Development is thus, to some extent, both gendered and moralistic.  Economic rewards follows from making the "right" choices--each of which is assigned a value that produces measurable economic gain in ways that fit into the model suggested as best for the culture into which it is introduced. Not that this is wrong or wrongheaded.  But it's roots in 19th century assimilation--once turned inward to help the unwashed and uneducated masses from Eastern and Southern Europe  to embrace the social and economic norms of "Americanism" are unmistakable--as are the religious  connections.  And, indeed, those connections are readily apparent in the strong efforts of Evangelical Christians to convert the Catholic masses of Central America to Protestant Christianity--and with it to assimilate these masses into a distinct framework of values.

The second presents the results of an excellent study by Alberto Alesina, Guido Cozzi, and Noemi Mantovan on the relationship to social toleration of inequality and the values systems used to make those evaluations.  Alberto F. Alesina, Guido Cozzi, and Noemi Mantovan, The Evolution of Ideology, Fairness and Redistribution, NBER Working Paper No. 15587 (December 2009).
 The same level of inequality may be more or less acceptable by different individuals in different countries depending upon their beliefs that wealth has been accumulated with effort and ability rather than by luck, connections or even corruption. In one word whether different levels of income and wealth are "deserved" or not. These views about inequality and justice (which we may label "ideology") determine tax rates and the evolution of the distribution of income and wealth.  Id., at 1.
The authors "provide a politico economic model that can trace over time the evolution of polices (tax and transfer schemes), the evolution of inequality, and of the preferences for redistribution, as a function of changes in what individuals perceive as fair and unfair wealth differences." Id., at 2.  Poverty, as an exogenous concept (exogenous because in effect the baseline for valuation is ta in fact a benchmark and generated from outside the societies that are the object of measurement), can be measured as a function of beliefs about wealth. 
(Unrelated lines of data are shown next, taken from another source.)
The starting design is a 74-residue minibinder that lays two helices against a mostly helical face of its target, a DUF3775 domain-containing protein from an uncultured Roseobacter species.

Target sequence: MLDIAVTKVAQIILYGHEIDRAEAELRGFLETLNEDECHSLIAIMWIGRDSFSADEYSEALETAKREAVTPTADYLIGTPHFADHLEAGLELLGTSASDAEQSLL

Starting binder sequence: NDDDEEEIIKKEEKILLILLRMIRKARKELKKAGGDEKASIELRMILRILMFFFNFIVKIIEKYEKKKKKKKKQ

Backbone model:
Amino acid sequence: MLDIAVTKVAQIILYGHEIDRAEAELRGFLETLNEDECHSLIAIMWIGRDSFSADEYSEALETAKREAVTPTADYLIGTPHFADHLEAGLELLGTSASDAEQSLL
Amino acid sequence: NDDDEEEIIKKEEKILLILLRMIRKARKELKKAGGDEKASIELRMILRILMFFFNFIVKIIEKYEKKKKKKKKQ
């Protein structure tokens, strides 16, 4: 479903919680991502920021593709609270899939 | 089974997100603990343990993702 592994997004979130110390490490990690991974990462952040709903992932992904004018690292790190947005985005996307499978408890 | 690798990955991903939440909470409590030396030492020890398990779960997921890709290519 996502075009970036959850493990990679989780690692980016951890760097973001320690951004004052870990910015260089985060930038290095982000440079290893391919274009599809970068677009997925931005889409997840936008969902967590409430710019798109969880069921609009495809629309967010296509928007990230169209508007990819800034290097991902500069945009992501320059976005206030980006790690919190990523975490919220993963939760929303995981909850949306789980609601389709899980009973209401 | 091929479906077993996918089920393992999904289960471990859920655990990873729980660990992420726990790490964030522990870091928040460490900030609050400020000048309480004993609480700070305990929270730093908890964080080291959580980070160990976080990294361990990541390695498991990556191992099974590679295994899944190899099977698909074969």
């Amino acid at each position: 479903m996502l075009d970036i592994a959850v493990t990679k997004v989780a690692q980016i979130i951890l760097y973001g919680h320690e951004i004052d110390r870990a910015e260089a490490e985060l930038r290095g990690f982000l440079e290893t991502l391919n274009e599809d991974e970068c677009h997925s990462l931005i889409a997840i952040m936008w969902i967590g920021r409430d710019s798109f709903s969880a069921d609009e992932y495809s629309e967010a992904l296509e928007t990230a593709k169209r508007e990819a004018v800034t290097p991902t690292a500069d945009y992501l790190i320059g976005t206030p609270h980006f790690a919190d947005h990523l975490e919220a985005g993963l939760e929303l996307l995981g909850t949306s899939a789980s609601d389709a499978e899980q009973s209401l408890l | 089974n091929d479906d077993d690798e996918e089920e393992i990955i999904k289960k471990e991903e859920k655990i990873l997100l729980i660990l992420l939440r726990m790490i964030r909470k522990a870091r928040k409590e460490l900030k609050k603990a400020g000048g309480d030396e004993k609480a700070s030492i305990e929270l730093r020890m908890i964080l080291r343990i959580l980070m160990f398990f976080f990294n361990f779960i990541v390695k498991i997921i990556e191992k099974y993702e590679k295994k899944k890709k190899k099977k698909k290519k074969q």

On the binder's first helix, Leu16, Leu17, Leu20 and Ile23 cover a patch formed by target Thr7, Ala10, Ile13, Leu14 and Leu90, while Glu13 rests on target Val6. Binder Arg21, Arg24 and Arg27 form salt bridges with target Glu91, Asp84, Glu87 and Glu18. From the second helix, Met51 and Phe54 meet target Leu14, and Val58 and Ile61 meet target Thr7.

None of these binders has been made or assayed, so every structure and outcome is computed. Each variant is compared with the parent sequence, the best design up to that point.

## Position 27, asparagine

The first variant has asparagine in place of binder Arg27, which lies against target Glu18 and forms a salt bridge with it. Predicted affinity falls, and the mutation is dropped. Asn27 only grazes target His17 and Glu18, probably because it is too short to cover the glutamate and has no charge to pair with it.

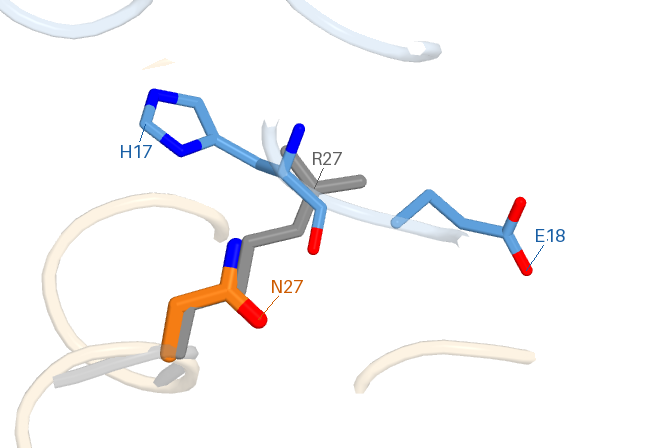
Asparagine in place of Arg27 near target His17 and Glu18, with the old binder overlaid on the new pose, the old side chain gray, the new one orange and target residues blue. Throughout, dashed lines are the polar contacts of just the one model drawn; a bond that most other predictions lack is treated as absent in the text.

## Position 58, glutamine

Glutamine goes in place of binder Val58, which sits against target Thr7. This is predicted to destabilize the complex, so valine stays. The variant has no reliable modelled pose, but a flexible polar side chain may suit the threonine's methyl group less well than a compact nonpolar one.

According to our simple framework, ideology does not entail cognitive distortions of reality, but it shapes the moral judgement on what wealth distribution would be fair, as well as it internalizes into people's preferences how strongly the distance between the current wealth distribution and the fair one makes people unhappy. Our model is consistent with a variety of observations about the relationship between inequality, redistribution, and persistence of poverty which could not be explained with more standard models of redistributive policies.  Id., at 26.
And thus a "fearful symmetrie" (William Blake, The Tiger, No. 489, in Arthur Quiller-Couch, ed. 1919. The Oxford Book of English Verse: 1250-1900) between the implications of this study and the presumptions grounding Mr. Kristof's analysis about inverse relationship between money and immorality (conventionally understood in the West) and the salutary effects of financial services in the service of bourgeois values (and consequently, of wealth accumulation). 

The missionary aspect of development, therefore, ought not to be underestimated.  Nor, conversely, should the resistance likely to the that missionary aspect.  A careful balance between respect, management and change implicates not merely economics and culture, but the politics of subordination, cultural chauvinism and the temptations of exploitation by all participants.  These recent writing suggest that the cultivation of culture--especially as ethics and morals, will play a large role in the legitimation of what will ultimately emerge as successful models of development.   See, Larry Catá Backer, Values Economics and Theology: The Contribution of Catholic Social Thought and its Implications for Legal Regulatory Systems (December 4, 2008). Coalition for Peace & Ethics Working Paper No. 2008-1/1.  This is, ironically, missionary work indeed.